SOURCE MATERIAL: Begin

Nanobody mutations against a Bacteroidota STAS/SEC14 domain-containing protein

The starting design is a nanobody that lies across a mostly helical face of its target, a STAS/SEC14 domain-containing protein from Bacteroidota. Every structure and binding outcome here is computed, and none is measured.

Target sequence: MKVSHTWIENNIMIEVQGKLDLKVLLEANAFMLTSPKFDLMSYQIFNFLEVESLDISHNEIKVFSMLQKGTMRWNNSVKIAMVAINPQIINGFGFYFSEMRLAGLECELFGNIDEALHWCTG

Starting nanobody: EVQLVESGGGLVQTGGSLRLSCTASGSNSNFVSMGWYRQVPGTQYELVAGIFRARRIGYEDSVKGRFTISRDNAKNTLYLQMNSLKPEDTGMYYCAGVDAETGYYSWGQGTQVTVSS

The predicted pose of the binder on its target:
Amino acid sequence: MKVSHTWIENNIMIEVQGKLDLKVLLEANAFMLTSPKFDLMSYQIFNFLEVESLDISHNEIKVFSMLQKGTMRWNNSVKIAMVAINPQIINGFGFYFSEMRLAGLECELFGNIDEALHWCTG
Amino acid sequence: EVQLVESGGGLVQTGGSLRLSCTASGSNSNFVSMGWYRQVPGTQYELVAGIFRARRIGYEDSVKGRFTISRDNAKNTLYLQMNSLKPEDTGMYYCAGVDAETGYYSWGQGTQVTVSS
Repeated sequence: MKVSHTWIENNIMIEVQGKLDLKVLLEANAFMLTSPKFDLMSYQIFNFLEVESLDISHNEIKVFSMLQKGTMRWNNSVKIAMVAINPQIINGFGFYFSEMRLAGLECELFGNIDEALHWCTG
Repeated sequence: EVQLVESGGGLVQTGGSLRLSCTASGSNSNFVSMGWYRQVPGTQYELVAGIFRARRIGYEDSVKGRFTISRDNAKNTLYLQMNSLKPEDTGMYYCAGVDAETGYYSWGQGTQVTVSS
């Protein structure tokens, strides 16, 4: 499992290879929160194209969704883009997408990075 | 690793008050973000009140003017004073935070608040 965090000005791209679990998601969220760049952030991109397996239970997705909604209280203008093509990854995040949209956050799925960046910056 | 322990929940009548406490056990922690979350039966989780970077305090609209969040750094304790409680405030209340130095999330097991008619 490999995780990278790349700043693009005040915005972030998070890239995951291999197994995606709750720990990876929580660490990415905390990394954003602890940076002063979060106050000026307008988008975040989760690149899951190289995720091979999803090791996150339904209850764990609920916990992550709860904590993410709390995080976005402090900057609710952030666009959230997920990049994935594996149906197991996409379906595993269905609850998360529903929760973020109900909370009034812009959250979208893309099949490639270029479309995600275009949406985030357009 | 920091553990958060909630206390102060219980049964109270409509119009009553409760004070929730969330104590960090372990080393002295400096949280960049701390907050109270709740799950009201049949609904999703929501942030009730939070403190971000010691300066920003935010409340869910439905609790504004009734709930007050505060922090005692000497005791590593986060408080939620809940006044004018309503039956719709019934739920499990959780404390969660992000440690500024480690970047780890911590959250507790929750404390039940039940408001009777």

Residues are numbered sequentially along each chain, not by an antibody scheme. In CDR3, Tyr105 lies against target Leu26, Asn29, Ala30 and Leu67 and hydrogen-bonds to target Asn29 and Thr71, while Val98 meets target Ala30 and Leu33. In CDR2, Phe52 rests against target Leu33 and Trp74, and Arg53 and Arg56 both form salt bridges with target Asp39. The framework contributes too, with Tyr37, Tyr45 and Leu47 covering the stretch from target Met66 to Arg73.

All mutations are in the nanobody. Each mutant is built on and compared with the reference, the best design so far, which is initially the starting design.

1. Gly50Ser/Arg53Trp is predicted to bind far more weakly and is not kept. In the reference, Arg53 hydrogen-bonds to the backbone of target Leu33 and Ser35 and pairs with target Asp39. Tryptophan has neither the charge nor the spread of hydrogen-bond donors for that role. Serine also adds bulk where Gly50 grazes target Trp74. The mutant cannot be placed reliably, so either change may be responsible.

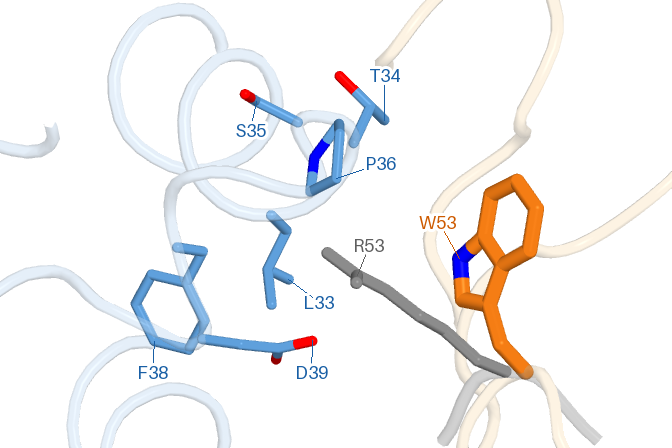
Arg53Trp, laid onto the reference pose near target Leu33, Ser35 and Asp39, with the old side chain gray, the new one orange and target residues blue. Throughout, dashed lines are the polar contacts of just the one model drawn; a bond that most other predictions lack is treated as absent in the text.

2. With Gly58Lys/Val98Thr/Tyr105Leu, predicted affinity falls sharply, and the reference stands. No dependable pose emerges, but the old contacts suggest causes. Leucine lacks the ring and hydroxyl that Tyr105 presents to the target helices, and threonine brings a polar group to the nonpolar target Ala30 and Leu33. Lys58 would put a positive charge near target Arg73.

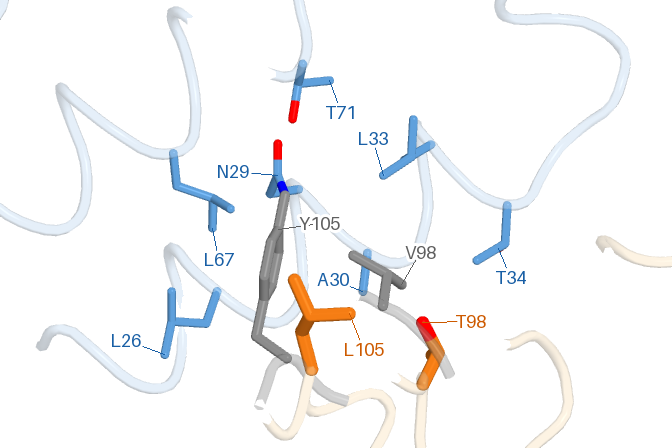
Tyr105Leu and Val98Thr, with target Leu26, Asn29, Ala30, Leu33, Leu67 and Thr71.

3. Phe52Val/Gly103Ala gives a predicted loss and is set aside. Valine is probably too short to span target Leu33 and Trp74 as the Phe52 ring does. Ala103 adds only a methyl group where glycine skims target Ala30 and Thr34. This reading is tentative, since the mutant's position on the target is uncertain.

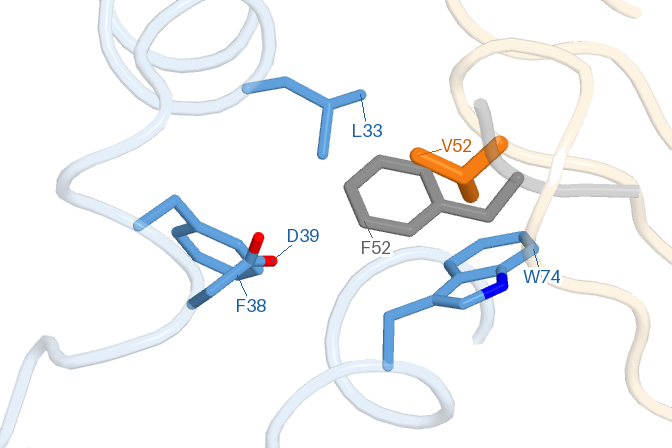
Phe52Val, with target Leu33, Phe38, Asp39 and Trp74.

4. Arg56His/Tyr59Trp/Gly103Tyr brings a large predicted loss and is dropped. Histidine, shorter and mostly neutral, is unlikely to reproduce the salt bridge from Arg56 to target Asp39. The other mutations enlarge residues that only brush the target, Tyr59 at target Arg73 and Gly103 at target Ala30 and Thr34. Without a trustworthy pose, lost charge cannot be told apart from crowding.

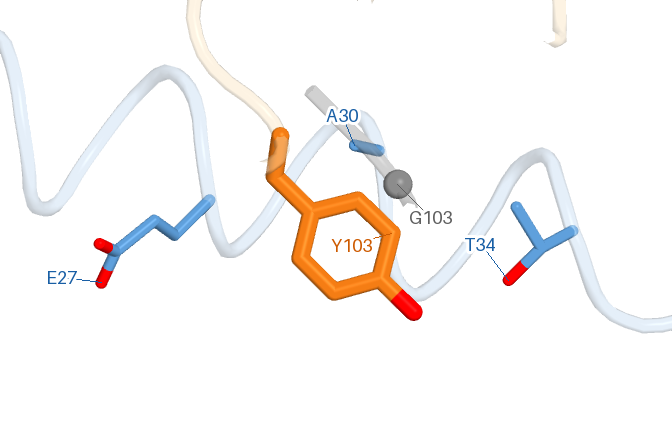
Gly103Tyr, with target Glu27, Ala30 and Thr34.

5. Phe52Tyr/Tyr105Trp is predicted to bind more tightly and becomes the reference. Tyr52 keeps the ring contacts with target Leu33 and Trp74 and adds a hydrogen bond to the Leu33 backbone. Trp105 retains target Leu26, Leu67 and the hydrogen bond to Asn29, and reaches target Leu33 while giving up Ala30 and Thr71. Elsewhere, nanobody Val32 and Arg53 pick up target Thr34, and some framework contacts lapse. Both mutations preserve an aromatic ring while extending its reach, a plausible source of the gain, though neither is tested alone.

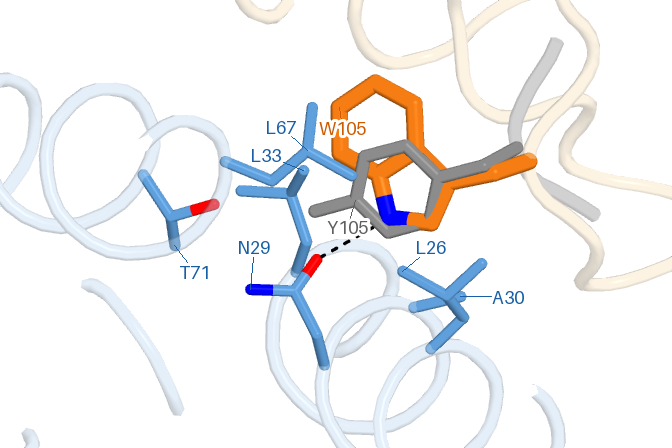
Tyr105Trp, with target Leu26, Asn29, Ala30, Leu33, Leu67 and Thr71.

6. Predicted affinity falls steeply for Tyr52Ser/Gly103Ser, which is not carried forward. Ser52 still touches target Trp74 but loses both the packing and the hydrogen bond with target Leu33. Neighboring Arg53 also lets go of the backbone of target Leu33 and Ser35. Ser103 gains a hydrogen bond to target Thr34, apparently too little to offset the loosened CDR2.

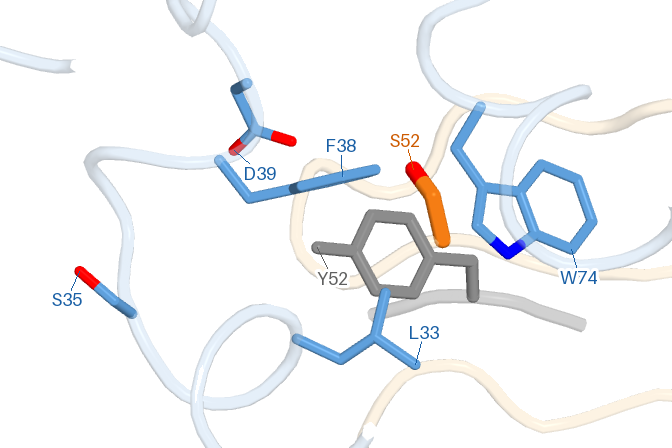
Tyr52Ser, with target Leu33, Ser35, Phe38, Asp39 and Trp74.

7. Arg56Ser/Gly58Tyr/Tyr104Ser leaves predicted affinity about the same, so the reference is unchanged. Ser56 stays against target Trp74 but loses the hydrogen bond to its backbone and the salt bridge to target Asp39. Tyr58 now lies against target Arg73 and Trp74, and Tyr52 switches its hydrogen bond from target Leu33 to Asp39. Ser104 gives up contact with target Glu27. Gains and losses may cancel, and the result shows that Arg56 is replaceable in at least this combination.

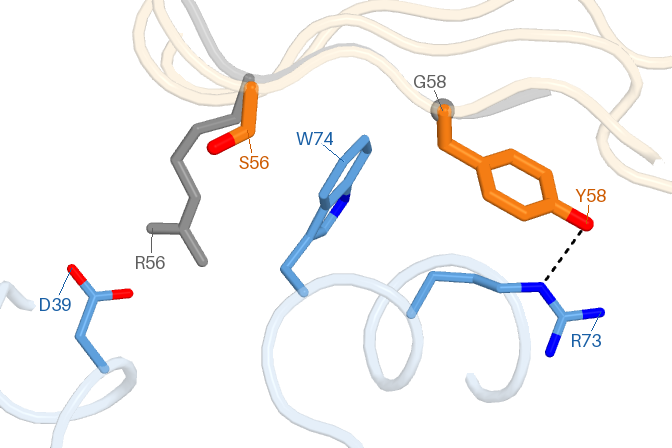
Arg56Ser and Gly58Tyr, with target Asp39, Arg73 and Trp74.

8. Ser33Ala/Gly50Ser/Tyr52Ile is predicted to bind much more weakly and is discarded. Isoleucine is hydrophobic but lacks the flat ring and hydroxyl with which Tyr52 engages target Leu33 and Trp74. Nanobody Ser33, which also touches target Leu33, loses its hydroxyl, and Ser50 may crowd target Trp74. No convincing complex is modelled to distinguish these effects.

SOURCE MATERIAL: End

> _EXERCISE OBJECTIVE_
Wherever a picture appears in the data, please drop it and retype the rest exactly.

> _PROBLEM SOLUTION_
Nanobody mutations against a Bacteroidota STAS/SEC14 domain-containing protein

The starting design is a nanobody that lies across a mostly helical face of its target, a STAS/SEC14 domain-containing protein from Bacteroidota. Every structure and binding outcome here is computed, and none is measured.

Target sequence: MKVSHTWIENNIMIEVQGKLDLKVLLEANAFMLTSPKFDLMSYQIFNFLEVESLDISHNEIKVFSMLQKGTMRWNNSVKIAMVAINPQIINGFGFYFSEMRLAGLECELFGNIDEALHWCTG

Starting nanobody: EVQLVESGGGLVQTGGSLRLSCTASGSNSNFVSMGWYRQVPGTQYELVAGIFRARRIGYEDSVKGRFTISRDNAKNTLYLQMNSLKPEDTGMYYCAGVDAETGYYSWGQGTQVTVSS

The predicted pose of the binder on its target:
Amino acid sequence: MKVSHTWIENNIMIEVQGKLDLKVLLEANAFMLTSPKFDLMSYQIFNFLEVESLDISHNEIKVFSMLQKGTMRWNNSVKIAMVAINPQIINGFGFYFSEMRLAGLECELFGNIDEALHWCTG
Amino acid sequence: EVQLVESGGGLVQTGGSLRLSCTASGSNSNFVSMGWYRQVPGTQYELVAGIFRARRIGYEDSVKGRFTISRDNAKNTLYLQMNSLKPEDTGMYYCAGVDAETGYYSWGQGTQVTVSS
Repeated sequence: MKVSHTWIENNIMIEVQGKLDLKVLLEANAFMLTSPKFDLMSYQIFNFLEVESLDISHNEIKVFSMLQKGTMRWNNSVKIAMVAINPQIINGFGFYFSEMRLAGLECELFGNIDEALHWCTG
Repeated sequence: EVQLVESGGGLVQTGGSLRLSCTASGSNSNFVSMGWYRQVPGTQYELVAGIFRARRIGYEDSVKGRFTISRDNAKNTLYLQMNSLKPEDTGMYYCAGVDAETGYYSWGQGTQVTVSS
């Protein structure tokens, strides 16, 4: 499992290879929160194209969704883009997408990075 | 690793008050973000009140003017004073935070608040 965090000005791209679990998601969220760049952030991109397996239970997705909604209280203008093509990854995040949209956050799925960046910056 | 322990929940009548406490056990922690979350039966989780970077305090609209969040750094304790409680405030209340130095999330097991008619 490999995780990278790349700043693009005040915005972030998070890239995951291999197994995606709750720990990876929580660490990415905390990394954003602890940076002063979060106050000026307008988008975040989760690149899951190289995720091979999803090791996150339904209850764990609920916990992550709860904590993410709390995080976005402090900057609710952030666009959230997920990049994935594996149906197991996409379906595993269905609850998360529903929760973020109900909370009034812009959250979208893309099949490639270029479309995600275009949406985030357009 | 920091553990958060909630206390102060219980049964109270409509119009009553409760004070929730969330104590960090372990080393002295400096949280960049701390907050109270709740799950009201049949609904999703929501942030009730939070403190971000010691300066920003935010409340869910439905609790504004009734709930007050505060922090005692000497005791590593986060408080939620809940006044004018309503039956719709019934739920499990959780404390969660992000440690500024480690970047780890911590959250507790929750404390039940039940408001009777």

Residues are numbered sequentially along each chain, not by an antibody scheme. In CDR3, Tyr105 lies against target Leu26, Asn29, Ala30 and Leu67 and hydrogen-bonds to target Asn29 and Thr71, while Val98 meets target Ala30 and Leu33. In CDR2, Phe52 rests against target Leu33 and Trp74, and Arg53 and Arg56 both form salt bridges with target Asp39. The framework contributes too, with Tyr37, Tyr45 and Leu47 covering the stretch from target Met66 to Arg73.

All mutations are in the nanobody. Each mutant is built on and compared with the reference, the best design so far, which is initially the starting design.

1. Gly50Ser/Arg53Trp is predicted to bind far more weakly and is not kept. In the reference, Arg53 hydrogen-bonds to the backbone of target Leu33 and Ser35 and pairs with target Asp39. Tryptophan has neither the charge nor the spread of hydrogen-bond donors for that role. Serine also adds bulk where Gly50 grazes target Trp74. The mutant cannot be placed reliably, so either change may be responsible.

Arg53Trp, laid onto the reference pose near target Leu33, Ser35 and Asp39, with the old side chain gray, the new one orange and target residues blue. Throughout, dashed lines are the polar contacts of just the one model drawn; a bond that most other predictions lack is treated as absent in the text.

2. With Gly58Lys/Val98Thr/Tyr105Leu, predicted affinity falls sharply, and the reference stands. No dependable pose emerges, but the old contacts suggest causes. Leucine lacks the ring and hydroxyl that Tyr105 presents to the target helices, and threonine brings a polar group to the nonpolar target Ala30 and Leu33. Lys58 would put a positive charge near target Arg73.

Tyr105Leu and Val98Thr, with target Leu26, Asn29, Ala30, Leu33, Leu67 and Thr71.

3. Phe52Val/Gly103Ala gives a predicted loss and is set aside. Valine is probably too short to span target Leu33 and Trp74 as the Phe52 ring does. Ala103 adds only a methyl group where glycine skims target Ala30 and Thr34. This reading is tentative, since the mutant's position on the target is uncertain.

Phe52Val, with target Leu33, Phe38, Asp39 and Trp74.

4. Arg56His/Tyr59Trp/Gly103Tyr brings a large predicted loss and is dropped. Histidine, shorter and mostly neutral, is unlikely to reproduce the salt bridge from Arg56 to target Asp39. The other mutations enlarge residues that only brush the target, Tyr59 at target Arg73 and Gly103 at target Ala30 and Thr34. Without a trustworthy pose, lost charge cannot be told apart from crowding.

Gly103Tyr, with target Glu27, Ala30 and Thr34.

5. Phe52Tyr/Tyr105Trp is predicted to bind more tightly and becomes the reference. Tyr52 keeps the ring contacts with target Leu33 and Trp74 and adds a hydrogen bond to the Leu33 backbone. Trp105 retains target Leu26, Leu67 and the hydrogen bond to Asn29, and reaches target Leu33 while giving up Ala30 and Thr71. Elsewhere, nanobody Val32 and Arg53 pick up target Thr34, and some framework contacts lapse. Both mutations preserve an aromatic ring while extending its reach, a plausible source of the gain, though neither is tested alone.

Tyr105Trp, with target Leu26, Asn29, Ala30, Leu33, Leu67 and Thr71.

6. Predicted affinity falls steeply for Tyr52Ser/Gly103Ser, which is not carried forward. Ser52 still touches target Trp74 but loses both the packing and the hydrogen bond with target Leu33. Neighboring Arg53 also lets go of the backbone of target Leu33 and Ser35. Ser103 gains a hydrogen bond to target Thr34, apparently too little to offset the loosened CDR2.

Tyr52Ser, with target Leu33, Ser35, Phe38, Asp39 and Trp74.

7. Arg56Ser/Gly58Tyr/Tyr104Ser leaves predicted affinity about the same, so the reference is unchanged. Ser56 stays against target Trp74 but loses the hydrogen bond to its backbone and the salt bridge to target Asp39. Tyr58 now lies against target Arg73 and Trp74, and Tyr52 switches its hydrogen bond from target Leu33 to Asp39. Ser104 gives up contact with target Glu27. Gains and losses may cancel, and the result shows that Arg56 is replaceable in at least this combination.

Arg56Ser and Gly58Tyr, with target Asp39, Arg73 and Trp74.

8. Ser33Ala/Gly50Ser/Tyr52Ile is predicted to bind much more weakly and is discarded. Isoleucine is hydrophobic but lacks the flat ring and hydroxyl with which Tyr52 engages target Leu33 and Trp74. Nanobody Ser33, which also touches target Leu33, loses its hydroxyl, and Ser50 may crowd target Trp74. No convincing complex is modelled to distinguish these effects.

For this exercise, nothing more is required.